TASK STATEMENT: Transcribe word for word the section of the records below that opens with the line containing "F65L+S68D among target" and closes with the line containing "Designer: Q38, in"; drop every picture.
··· EXTRACTED MATERIAL
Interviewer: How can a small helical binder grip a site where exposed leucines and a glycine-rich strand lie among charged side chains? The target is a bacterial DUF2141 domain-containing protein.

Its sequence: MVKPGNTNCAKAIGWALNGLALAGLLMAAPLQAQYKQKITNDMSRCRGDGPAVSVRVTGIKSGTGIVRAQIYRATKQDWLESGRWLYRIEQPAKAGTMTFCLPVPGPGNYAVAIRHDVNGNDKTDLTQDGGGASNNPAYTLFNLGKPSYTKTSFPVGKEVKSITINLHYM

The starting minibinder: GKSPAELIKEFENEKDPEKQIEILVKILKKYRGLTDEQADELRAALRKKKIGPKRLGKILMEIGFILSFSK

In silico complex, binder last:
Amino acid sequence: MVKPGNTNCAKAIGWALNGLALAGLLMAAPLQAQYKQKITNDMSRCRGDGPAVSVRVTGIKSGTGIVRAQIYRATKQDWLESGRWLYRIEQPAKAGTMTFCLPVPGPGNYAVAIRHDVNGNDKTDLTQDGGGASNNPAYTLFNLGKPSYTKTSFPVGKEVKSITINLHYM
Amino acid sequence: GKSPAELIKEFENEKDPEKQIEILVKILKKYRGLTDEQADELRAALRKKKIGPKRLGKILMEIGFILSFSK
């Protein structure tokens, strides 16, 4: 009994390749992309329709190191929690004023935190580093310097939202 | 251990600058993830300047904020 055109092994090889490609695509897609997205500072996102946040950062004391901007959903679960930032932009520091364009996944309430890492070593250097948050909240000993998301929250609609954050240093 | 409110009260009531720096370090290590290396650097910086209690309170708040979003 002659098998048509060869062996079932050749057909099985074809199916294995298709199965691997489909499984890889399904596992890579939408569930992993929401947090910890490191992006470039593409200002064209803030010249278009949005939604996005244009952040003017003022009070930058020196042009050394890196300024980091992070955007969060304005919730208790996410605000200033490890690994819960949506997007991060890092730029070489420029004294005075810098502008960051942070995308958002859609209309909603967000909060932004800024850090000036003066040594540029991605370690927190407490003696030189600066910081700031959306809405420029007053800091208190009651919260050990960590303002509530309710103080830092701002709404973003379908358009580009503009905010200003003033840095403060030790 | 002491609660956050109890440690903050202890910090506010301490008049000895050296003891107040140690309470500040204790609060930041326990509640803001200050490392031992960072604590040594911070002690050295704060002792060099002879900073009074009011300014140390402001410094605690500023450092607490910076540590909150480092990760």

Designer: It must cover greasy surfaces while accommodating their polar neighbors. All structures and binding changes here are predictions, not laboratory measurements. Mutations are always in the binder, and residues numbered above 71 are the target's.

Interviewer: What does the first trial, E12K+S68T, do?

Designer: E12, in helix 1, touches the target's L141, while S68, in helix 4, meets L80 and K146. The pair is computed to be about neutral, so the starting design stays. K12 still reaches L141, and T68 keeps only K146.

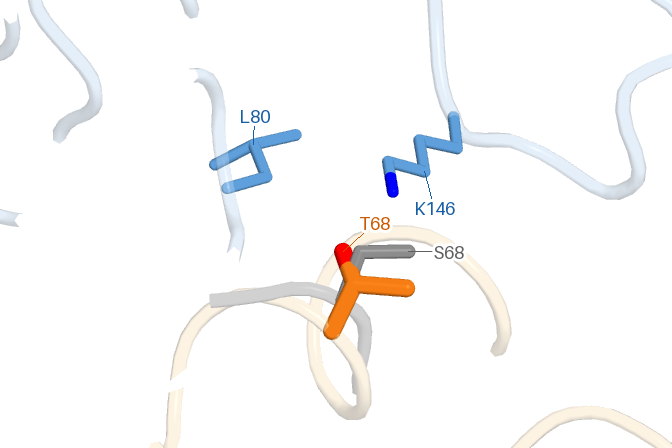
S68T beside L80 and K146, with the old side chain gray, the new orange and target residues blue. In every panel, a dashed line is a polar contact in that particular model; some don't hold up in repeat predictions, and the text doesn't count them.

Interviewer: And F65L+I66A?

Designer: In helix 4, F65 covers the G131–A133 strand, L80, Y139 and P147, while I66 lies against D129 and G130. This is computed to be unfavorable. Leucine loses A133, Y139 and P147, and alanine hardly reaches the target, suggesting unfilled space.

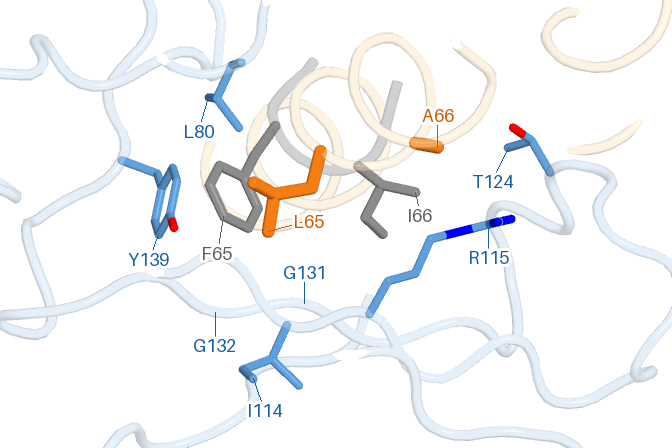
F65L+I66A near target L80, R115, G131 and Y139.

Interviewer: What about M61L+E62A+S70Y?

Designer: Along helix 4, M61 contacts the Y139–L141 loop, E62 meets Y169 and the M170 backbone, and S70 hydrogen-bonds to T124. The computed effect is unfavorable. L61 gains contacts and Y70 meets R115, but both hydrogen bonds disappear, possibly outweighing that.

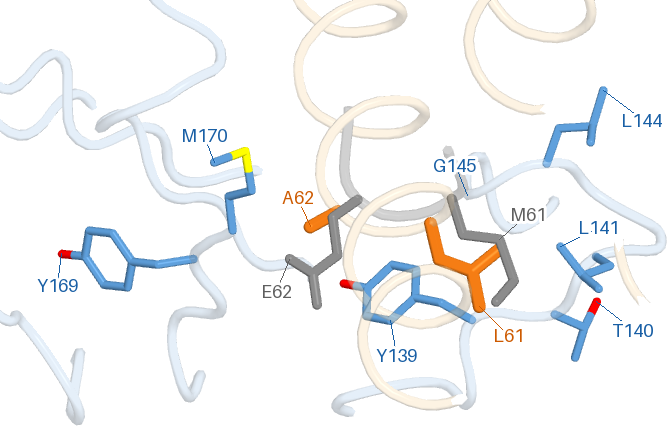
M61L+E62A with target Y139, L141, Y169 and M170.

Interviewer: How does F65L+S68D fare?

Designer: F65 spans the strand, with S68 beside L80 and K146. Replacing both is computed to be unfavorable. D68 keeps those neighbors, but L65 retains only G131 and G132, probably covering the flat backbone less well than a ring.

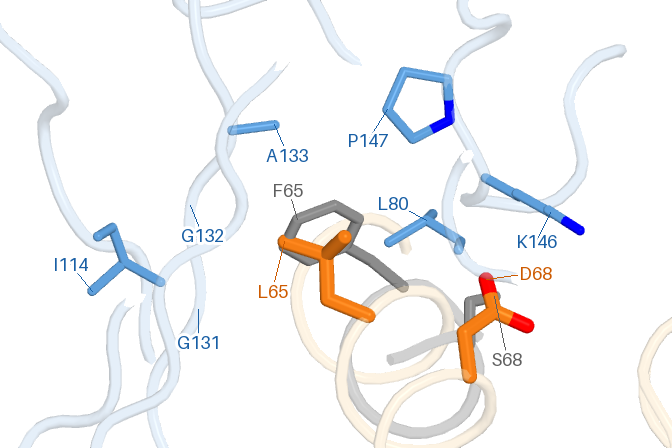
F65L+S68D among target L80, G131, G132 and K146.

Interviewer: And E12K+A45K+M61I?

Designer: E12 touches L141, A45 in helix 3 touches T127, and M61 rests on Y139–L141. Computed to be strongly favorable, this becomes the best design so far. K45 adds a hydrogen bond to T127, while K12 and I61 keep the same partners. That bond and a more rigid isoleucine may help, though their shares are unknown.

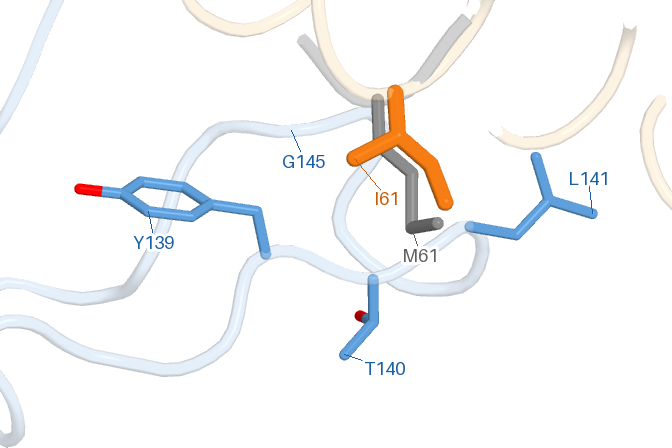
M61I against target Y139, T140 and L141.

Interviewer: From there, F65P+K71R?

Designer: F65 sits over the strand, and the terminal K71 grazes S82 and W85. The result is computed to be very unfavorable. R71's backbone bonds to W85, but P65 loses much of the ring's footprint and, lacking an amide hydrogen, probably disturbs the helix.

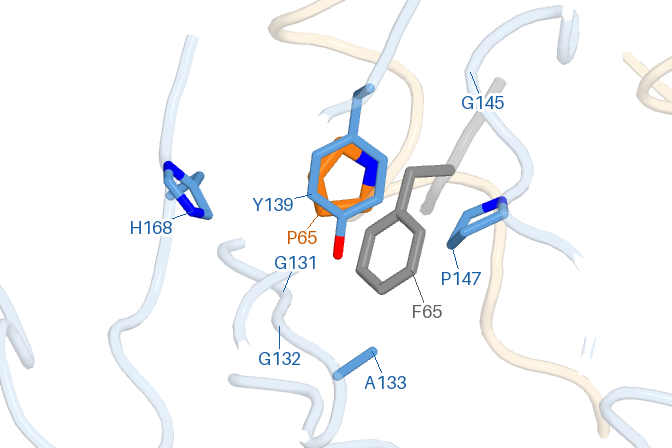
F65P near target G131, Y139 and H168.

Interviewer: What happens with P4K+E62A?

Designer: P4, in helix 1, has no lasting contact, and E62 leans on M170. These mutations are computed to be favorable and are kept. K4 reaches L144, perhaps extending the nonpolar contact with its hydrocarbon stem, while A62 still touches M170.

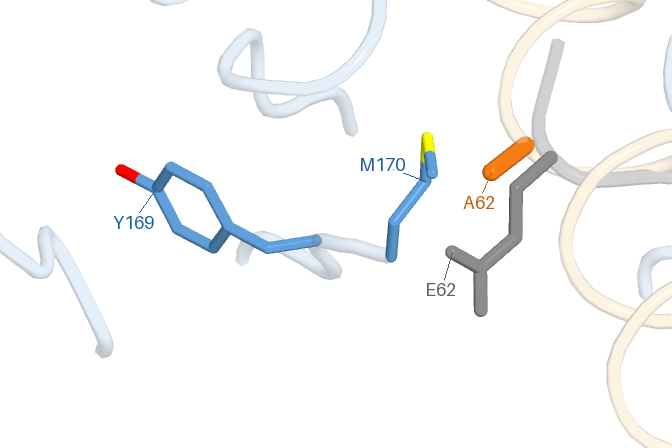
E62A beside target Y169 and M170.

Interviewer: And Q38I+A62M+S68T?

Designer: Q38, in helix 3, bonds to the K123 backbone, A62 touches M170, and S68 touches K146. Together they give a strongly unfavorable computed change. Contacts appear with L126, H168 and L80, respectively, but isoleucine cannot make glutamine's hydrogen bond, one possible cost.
······
··· EXTRACTED MATERIAL
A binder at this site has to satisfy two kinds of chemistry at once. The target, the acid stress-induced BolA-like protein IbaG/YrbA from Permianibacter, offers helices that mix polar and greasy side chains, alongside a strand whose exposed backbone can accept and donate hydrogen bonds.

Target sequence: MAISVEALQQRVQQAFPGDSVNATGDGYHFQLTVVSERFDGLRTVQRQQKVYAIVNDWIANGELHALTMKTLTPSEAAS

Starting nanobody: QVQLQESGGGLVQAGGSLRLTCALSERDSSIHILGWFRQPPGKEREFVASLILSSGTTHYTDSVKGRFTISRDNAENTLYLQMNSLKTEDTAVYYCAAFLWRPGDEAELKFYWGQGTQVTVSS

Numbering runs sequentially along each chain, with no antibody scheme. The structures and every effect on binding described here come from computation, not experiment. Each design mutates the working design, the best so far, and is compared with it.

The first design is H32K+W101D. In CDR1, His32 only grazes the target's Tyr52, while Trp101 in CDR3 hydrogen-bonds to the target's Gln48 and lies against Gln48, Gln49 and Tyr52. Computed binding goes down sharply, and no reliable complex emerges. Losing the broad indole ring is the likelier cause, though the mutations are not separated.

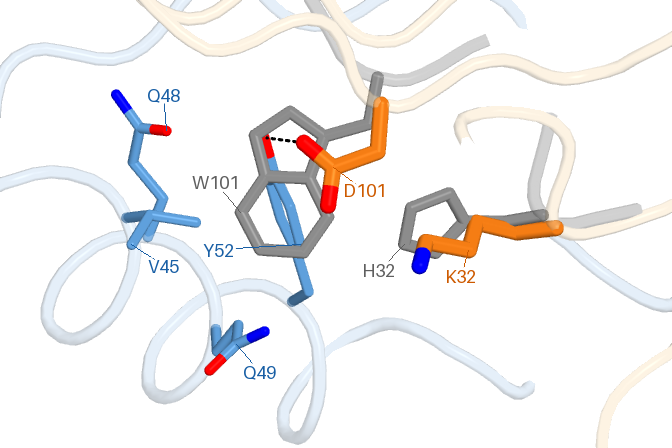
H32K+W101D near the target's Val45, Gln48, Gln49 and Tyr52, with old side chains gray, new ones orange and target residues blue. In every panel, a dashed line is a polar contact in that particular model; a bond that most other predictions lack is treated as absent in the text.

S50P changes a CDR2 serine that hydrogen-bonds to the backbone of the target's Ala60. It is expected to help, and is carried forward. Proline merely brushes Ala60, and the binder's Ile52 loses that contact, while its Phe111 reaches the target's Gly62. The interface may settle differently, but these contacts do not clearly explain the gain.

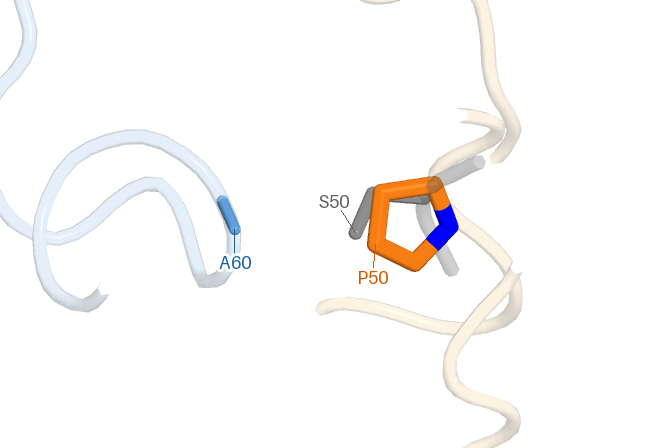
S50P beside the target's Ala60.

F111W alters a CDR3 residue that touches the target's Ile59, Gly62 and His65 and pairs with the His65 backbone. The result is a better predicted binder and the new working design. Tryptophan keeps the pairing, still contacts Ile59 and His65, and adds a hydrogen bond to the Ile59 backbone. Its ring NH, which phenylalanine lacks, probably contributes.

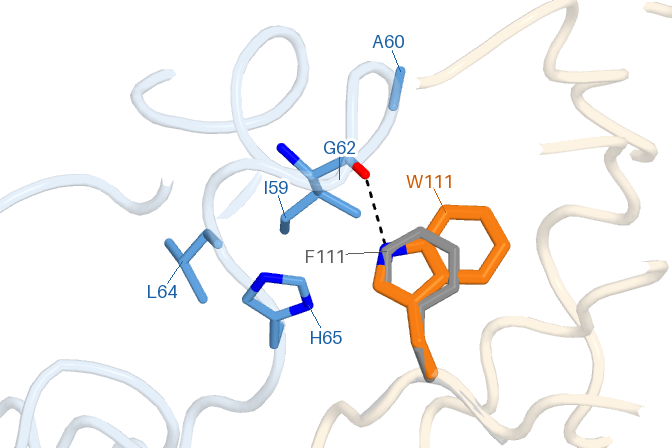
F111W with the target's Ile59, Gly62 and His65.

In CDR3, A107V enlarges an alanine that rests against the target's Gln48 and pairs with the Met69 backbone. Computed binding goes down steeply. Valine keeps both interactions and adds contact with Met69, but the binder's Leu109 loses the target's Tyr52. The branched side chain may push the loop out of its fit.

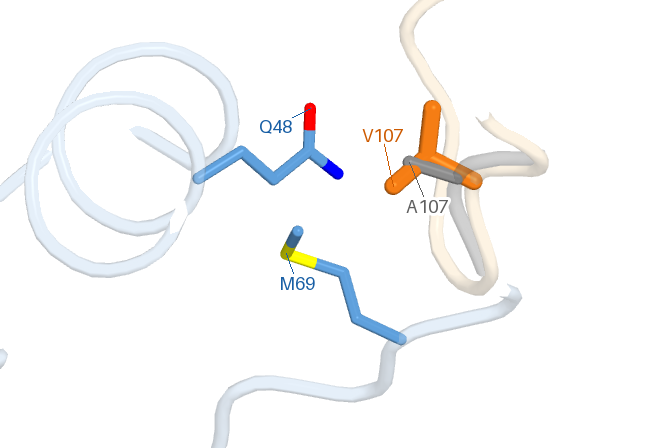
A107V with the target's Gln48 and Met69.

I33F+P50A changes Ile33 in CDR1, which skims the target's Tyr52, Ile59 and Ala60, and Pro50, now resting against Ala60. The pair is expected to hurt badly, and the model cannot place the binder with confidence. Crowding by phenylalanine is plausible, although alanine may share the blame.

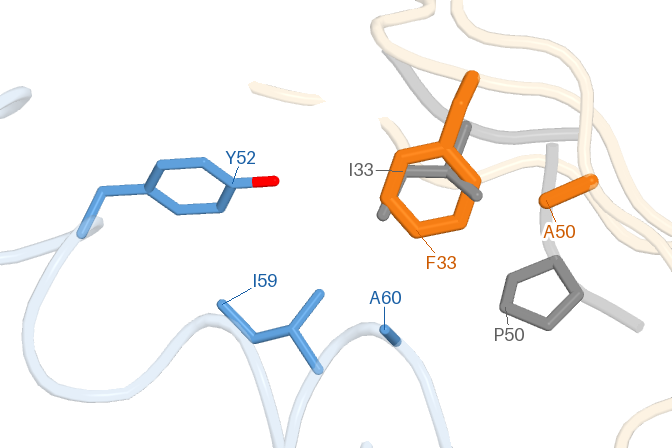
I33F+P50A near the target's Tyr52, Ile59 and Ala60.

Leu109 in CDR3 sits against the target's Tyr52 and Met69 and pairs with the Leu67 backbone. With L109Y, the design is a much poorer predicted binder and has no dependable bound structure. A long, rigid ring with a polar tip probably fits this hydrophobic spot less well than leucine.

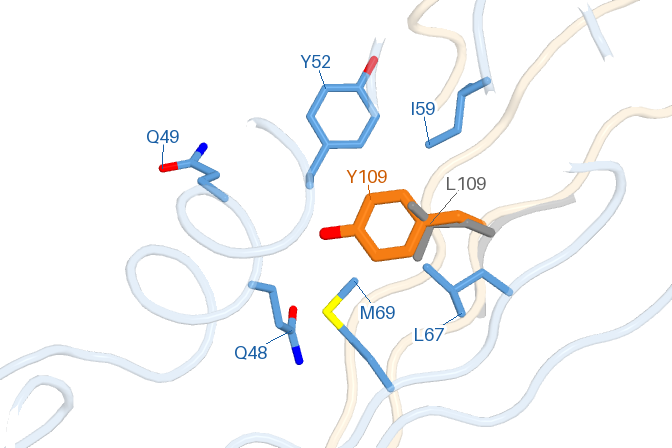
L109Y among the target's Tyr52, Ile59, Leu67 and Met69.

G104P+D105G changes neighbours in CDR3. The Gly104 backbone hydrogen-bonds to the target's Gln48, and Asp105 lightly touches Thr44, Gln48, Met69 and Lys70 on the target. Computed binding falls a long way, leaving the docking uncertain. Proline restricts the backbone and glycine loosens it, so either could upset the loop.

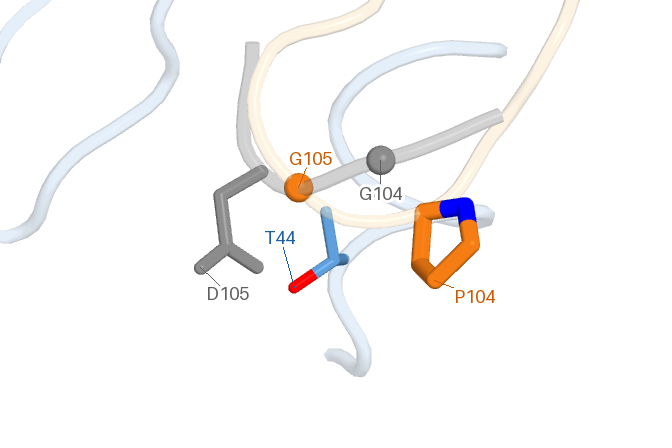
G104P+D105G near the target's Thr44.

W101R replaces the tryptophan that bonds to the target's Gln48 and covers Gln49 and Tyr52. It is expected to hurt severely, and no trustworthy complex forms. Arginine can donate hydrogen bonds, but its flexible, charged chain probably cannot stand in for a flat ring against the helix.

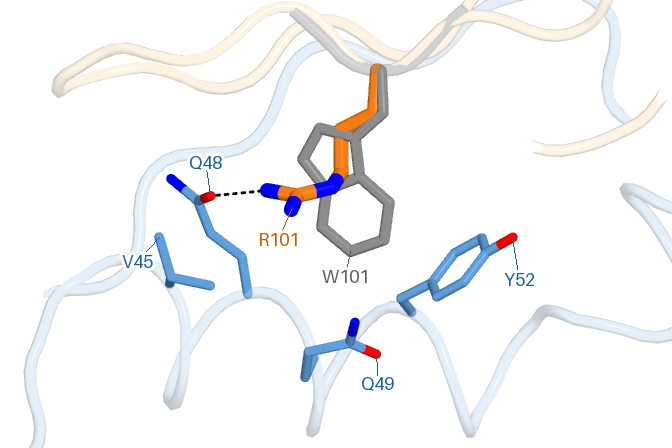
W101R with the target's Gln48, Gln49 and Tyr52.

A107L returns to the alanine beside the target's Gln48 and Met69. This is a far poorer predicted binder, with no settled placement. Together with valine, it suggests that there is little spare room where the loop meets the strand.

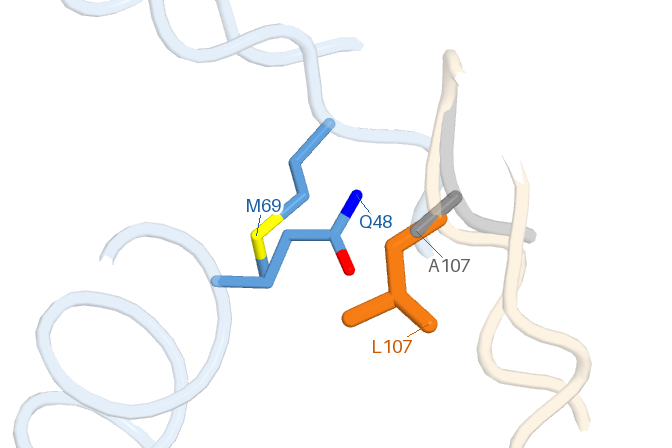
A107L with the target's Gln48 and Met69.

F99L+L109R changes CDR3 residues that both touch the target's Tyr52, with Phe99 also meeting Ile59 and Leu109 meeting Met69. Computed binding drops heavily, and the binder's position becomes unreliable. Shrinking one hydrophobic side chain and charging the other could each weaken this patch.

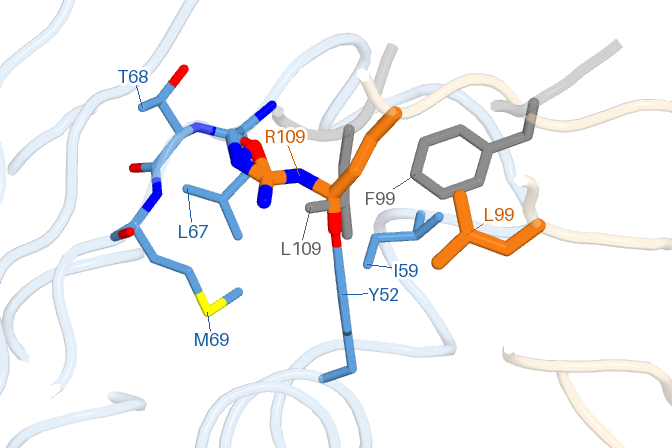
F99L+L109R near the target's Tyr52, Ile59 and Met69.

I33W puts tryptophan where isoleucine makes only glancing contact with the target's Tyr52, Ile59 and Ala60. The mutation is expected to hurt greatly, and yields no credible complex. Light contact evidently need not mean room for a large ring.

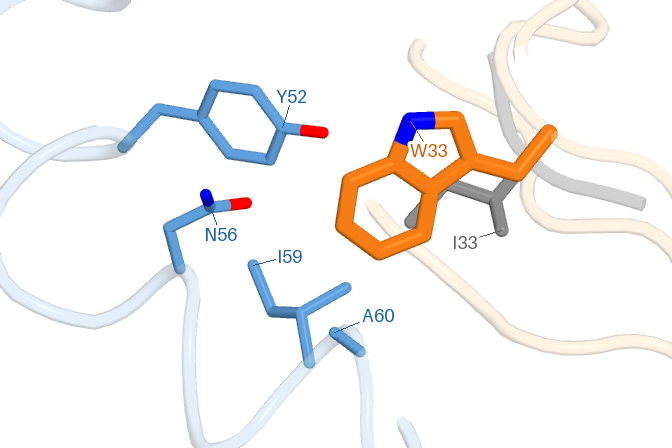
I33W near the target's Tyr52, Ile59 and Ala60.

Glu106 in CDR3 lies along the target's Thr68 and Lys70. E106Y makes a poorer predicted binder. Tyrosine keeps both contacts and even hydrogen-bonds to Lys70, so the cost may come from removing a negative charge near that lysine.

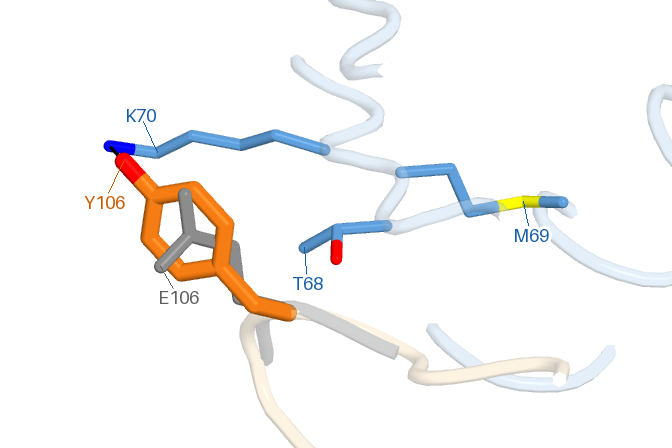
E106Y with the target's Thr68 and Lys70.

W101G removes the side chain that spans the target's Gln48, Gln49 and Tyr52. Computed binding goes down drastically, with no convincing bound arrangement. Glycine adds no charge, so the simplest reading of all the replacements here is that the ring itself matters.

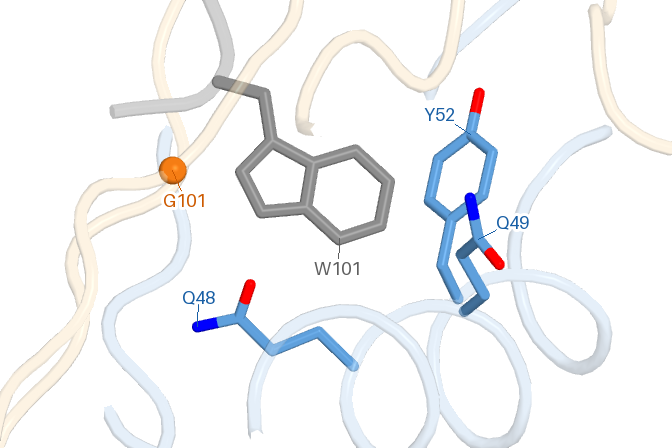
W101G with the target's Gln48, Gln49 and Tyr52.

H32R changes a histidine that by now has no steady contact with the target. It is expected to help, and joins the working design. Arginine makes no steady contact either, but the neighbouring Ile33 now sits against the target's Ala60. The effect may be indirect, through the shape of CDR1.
······
TASK RESPONSE:
F65L+S68D among target L80, G131, G132 and K146.

Interviewer: And E12K+A45K+M61I?

Designer: E12 touches L141, A45 in helix 3 touches T127, and M61 rests on Y139–L141. Computed to be strongly favorable, this becomes the best design so far. K45 adds a hydrogen bond to T127, while K12 and I61 keep the same partners. That bond and a more rigid isoleucine may help, though their shares are unknown.

M61I against target Y139, T140 and L141.

Interviewer: From there, F65P+K71R?

Designer: F65 sits over the strand, and the terminal K71 grazes S82 and W85. The result is computed to be very unfavorable. R71's backbone bonds to W85, but P65 loses much of the ring's footprint and, lacking an amide hydrogen, probably disturbs the helix.

F65P near target G131, Y139 and H168.

Interviewer: What happens with P4K+E62A?

Designer: P4, in helix 1, has no lasting contact, and E62 leans on M170. These mutations are computed to be favorable and are kept. K4 reaches L144, perhaps extending the nonpolar contact with its hydrocarbon stem, while A62 still touches M170.

E62A beside target Y169 and M170.

Interviewer: And Q38I+A62M+S68T?

Designer: Q38, in helix 3, bonds to the K123 backbone, A62 touches M170, and S68 touches K146. Together they give a strongly unfavorable computed change. Contacts appear with L126, H168 and L80, respectively, but isoleucine cannot make glutamine's hydrogen bond, one possible cost.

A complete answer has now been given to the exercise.